→ **Work to complete**
Below is a listing. Copy each line of it that holds the word "domain".

→ **Information**

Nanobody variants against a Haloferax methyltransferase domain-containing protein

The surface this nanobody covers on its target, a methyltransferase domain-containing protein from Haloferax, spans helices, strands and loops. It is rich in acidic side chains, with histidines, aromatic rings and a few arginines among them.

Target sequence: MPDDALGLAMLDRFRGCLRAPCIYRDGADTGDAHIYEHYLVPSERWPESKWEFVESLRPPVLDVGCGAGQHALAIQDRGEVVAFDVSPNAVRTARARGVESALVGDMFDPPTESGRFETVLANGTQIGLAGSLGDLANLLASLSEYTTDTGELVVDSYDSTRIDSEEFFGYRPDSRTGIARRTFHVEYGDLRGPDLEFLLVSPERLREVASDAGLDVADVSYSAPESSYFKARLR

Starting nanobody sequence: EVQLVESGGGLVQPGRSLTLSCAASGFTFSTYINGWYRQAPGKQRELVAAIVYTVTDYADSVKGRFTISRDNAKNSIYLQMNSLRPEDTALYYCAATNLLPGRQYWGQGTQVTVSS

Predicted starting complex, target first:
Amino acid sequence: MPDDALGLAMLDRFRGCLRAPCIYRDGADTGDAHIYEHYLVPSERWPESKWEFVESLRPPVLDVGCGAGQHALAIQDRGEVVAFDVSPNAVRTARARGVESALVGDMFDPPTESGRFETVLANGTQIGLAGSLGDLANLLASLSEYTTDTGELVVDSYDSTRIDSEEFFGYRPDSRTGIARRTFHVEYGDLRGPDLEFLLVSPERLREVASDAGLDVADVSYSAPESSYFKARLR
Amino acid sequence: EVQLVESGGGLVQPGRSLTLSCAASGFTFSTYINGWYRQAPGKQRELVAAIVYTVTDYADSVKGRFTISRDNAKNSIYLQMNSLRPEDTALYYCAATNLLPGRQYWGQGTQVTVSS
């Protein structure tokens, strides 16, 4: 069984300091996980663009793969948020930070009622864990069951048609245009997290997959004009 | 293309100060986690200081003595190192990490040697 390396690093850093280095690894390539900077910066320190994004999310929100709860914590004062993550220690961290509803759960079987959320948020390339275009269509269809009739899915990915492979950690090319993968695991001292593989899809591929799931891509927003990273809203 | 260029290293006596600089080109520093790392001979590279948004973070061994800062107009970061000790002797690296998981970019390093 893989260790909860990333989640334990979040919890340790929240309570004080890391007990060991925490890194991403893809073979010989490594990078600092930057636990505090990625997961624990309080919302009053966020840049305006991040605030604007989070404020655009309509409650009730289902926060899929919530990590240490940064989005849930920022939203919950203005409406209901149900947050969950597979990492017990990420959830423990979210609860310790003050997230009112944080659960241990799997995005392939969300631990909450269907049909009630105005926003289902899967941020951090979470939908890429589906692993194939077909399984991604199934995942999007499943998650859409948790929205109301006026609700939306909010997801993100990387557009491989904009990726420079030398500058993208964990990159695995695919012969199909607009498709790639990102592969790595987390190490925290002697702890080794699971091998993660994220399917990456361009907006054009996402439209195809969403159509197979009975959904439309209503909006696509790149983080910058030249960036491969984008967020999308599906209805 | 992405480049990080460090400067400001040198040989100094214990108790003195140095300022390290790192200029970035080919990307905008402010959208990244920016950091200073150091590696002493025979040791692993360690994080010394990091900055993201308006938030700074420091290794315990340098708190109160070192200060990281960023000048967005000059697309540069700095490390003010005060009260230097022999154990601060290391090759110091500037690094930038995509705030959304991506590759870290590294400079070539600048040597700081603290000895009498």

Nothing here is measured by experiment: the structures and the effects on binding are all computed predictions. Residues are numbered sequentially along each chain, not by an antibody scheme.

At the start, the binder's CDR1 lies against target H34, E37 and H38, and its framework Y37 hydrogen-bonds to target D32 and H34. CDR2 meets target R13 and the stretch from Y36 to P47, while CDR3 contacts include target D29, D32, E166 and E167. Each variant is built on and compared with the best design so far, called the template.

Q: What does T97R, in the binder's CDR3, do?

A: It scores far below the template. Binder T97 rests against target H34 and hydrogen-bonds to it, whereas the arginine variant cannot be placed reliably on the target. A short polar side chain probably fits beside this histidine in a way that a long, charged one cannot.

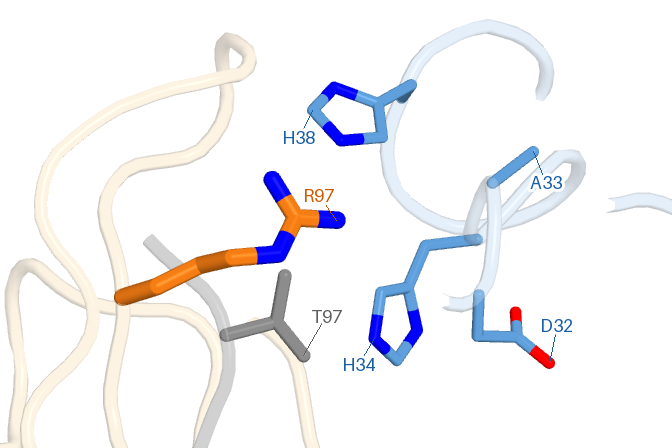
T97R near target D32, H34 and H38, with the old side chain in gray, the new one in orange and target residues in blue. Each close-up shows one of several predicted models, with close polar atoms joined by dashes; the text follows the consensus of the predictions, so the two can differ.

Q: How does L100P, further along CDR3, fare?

→ **Result of the task**
Nanobody variants against a Haloferax methyltransferase domain-containing protein
The surface this nanobody covers on its target, a methyltransferase domain-containing protein from Haloferax, spans helices, strands and loops. It is rich in acidic side chains, with histidines, aromatic rings and a few arginines among them.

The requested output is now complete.